►

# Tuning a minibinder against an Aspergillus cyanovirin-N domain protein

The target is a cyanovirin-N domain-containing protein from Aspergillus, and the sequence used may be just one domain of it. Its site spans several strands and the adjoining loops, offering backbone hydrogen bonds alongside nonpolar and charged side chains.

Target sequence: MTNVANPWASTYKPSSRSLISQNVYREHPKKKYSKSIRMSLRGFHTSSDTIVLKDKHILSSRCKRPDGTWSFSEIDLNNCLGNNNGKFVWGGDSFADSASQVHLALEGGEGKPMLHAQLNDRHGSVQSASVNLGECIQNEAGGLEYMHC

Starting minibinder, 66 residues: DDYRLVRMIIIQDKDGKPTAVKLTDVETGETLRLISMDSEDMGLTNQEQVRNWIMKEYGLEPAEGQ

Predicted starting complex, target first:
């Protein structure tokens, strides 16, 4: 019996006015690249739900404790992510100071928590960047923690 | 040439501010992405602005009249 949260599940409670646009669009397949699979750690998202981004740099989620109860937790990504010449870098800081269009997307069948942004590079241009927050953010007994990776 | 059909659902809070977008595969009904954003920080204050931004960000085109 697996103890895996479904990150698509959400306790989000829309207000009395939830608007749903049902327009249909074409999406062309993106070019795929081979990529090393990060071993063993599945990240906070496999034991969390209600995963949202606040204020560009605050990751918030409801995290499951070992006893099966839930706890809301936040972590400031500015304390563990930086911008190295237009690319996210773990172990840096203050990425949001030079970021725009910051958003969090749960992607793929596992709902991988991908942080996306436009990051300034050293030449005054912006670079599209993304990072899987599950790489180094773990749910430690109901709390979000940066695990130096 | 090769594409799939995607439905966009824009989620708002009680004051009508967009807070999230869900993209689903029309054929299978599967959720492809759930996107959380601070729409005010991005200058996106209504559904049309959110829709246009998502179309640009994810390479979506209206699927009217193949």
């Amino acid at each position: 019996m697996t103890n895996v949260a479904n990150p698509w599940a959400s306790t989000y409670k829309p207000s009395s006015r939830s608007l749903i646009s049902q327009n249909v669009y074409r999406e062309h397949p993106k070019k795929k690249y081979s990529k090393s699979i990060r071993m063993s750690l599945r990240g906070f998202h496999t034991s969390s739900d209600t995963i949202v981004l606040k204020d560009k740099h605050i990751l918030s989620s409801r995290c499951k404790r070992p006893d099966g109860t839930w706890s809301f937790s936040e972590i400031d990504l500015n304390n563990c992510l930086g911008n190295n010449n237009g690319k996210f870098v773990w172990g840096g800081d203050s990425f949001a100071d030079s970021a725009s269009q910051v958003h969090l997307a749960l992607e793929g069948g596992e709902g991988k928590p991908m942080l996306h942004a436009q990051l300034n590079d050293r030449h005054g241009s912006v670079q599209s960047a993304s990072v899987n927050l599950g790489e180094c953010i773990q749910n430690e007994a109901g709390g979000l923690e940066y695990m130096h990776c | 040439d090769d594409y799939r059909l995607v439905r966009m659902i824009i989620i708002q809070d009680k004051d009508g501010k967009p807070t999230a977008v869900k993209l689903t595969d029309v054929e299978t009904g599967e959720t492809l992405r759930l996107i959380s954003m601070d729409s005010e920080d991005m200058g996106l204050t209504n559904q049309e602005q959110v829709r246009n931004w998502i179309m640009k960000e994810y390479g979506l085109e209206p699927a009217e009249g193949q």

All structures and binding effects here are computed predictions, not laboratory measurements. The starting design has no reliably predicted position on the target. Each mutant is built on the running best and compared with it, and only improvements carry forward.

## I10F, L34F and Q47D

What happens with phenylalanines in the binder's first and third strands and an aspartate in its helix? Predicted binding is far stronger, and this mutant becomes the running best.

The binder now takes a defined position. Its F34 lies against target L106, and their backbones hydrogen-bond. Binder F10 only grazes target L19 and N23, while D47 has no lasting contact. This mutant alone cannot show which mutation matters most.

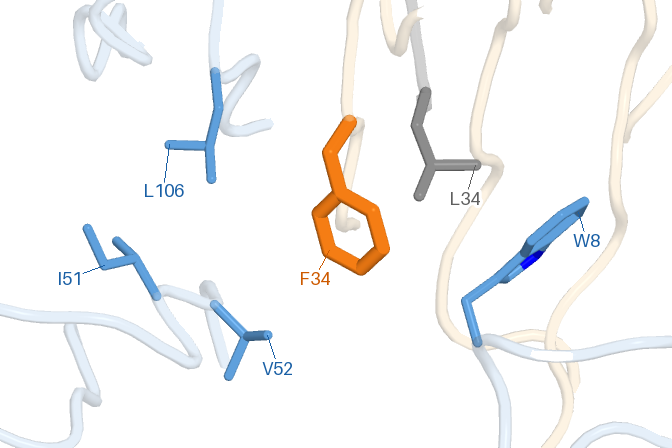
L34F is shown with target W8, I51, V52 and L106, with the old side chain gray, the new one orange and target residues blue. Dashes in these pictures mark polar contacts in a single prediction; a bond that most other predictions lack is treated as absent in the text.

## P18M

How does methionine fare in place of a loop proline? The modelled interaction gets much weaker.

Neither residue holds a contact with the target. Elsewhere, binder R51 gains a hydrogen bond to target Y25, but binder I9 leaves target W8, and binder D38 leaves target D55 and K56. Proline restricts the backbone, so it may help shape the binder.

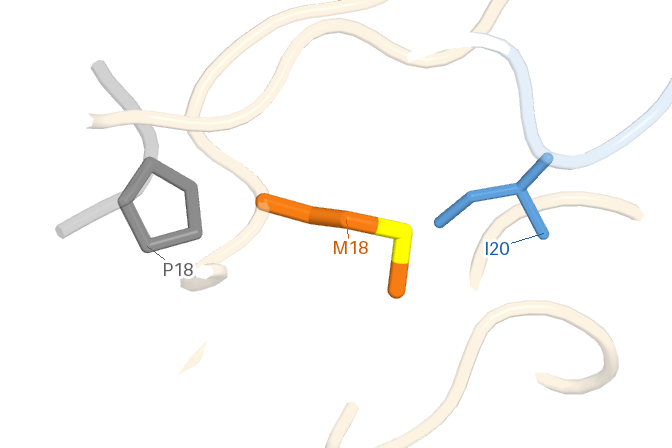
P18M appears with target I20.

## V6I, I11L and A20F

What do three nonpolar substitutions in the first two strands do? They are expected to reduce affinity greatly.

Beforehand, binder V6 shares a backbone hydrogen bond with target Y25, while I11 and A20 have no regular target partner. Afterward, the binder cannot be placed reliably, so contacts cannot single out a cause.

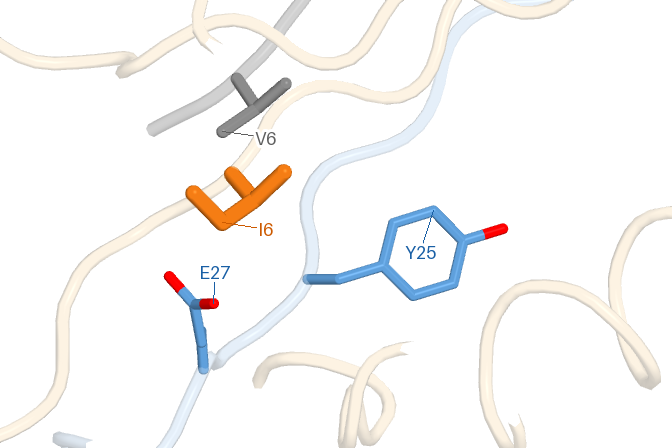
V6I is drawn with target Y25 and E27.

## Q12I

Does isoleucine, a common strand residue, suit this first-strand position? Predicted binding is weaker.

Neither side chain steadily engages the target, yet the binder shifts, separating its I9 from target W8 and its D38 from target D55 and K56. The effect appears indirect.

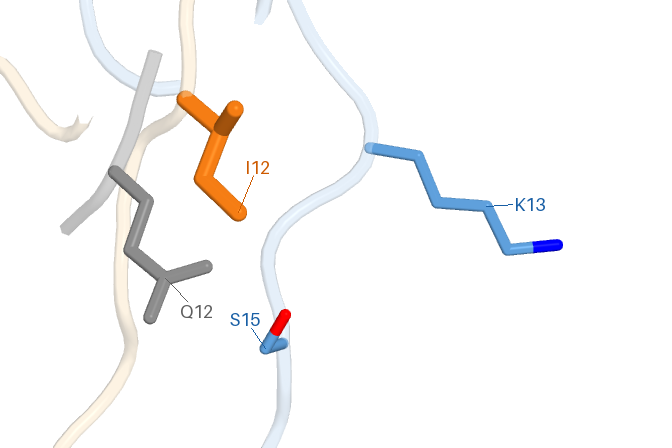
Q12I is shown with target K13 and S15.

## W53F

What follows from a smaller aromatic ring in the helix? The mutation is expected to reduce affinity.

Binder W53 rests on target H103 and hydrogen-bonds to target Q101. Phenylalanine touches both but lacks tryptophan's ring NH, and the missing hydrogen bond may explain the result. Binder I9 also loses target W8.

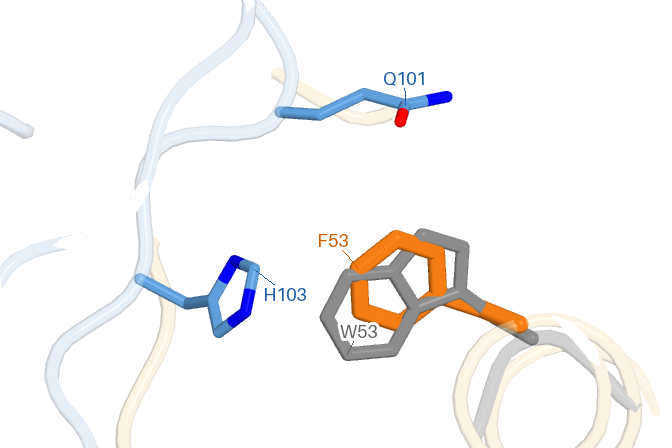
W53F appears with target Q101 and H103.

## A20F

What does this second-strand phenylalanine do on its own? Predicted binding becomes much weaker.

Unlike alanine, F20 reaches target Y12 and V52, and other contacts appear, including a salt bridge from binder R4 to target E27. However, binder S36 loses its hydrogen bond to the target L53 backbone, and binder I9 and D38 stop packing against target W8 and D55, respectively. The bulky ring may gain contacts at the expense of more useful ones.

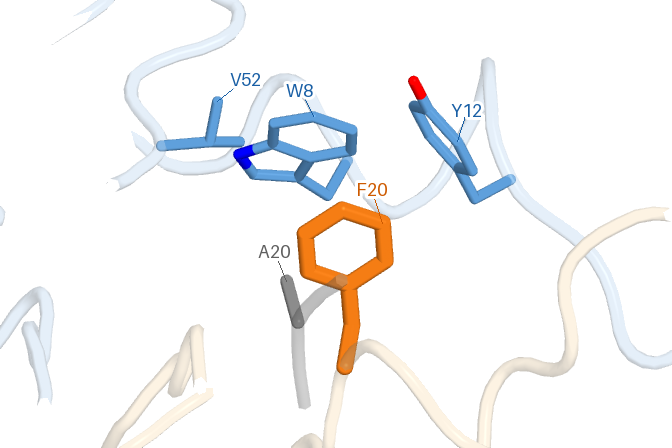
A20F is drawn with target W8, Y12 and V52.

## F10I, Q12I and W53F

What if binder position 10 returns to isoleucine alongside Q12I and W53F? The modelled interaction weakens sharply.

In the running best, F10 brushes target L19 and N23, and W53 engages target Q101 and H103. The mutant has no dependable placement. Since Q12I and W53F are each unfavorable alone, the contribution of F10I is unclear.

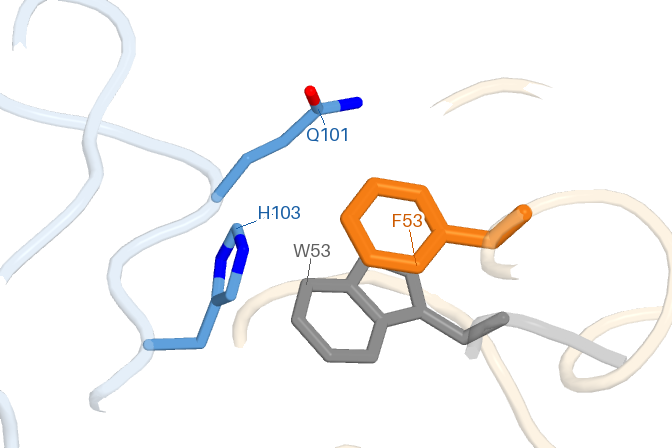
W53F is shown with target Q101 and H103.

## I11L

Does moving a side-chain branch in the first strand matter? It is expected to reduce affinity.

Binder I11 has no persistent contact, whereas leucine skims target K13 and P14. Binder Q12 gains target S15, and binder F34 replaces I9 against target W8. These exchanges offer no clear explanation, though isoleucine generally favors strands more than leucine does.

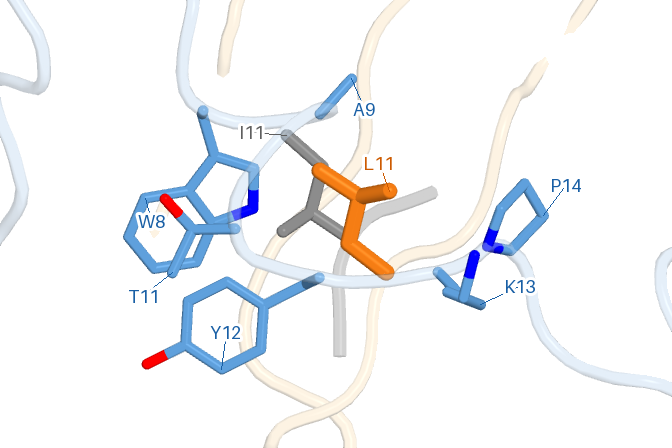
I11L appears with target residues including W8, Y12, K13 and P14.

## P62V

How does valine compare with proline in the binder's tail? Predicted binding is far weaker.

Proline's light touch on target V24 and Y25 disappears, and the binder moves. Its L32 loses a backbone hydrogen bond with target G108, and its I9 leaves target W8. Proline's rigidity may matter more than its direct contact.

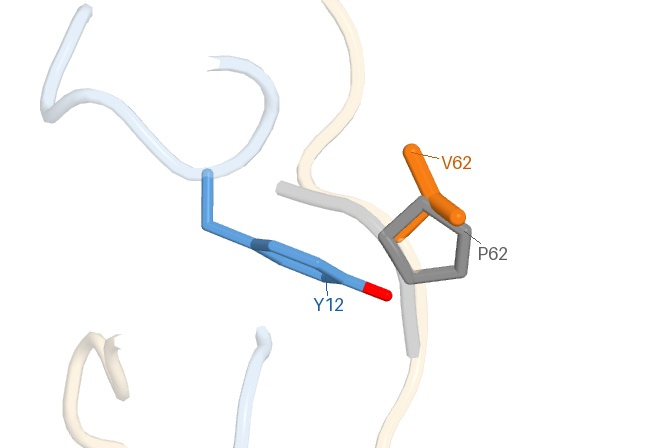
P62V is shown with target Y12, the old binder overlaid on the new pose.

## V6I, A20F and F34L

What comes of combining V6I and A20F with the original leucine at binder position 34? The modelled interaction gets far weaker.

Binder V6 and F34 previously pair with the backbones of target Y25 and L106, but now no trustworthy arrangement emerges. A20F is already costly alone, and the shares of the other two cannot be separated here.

◄

__Description of the task__. Please give again, word for word, only the lines from the one holding "## V6I, A20F and F34L" through the end of the listing above.

__Answer area__.
## V6I, A20F and F34L

What comes of combining V6I and A20F with the original leucine at binder position 34? The modelled interaction gets far weaker.

Binder V6 and F34 previously pair with the backbones of target Y25 and L106, but now no trustworthy arrangement emerges. A20F is already costly alone, and the shares of the other two cannot be separated here.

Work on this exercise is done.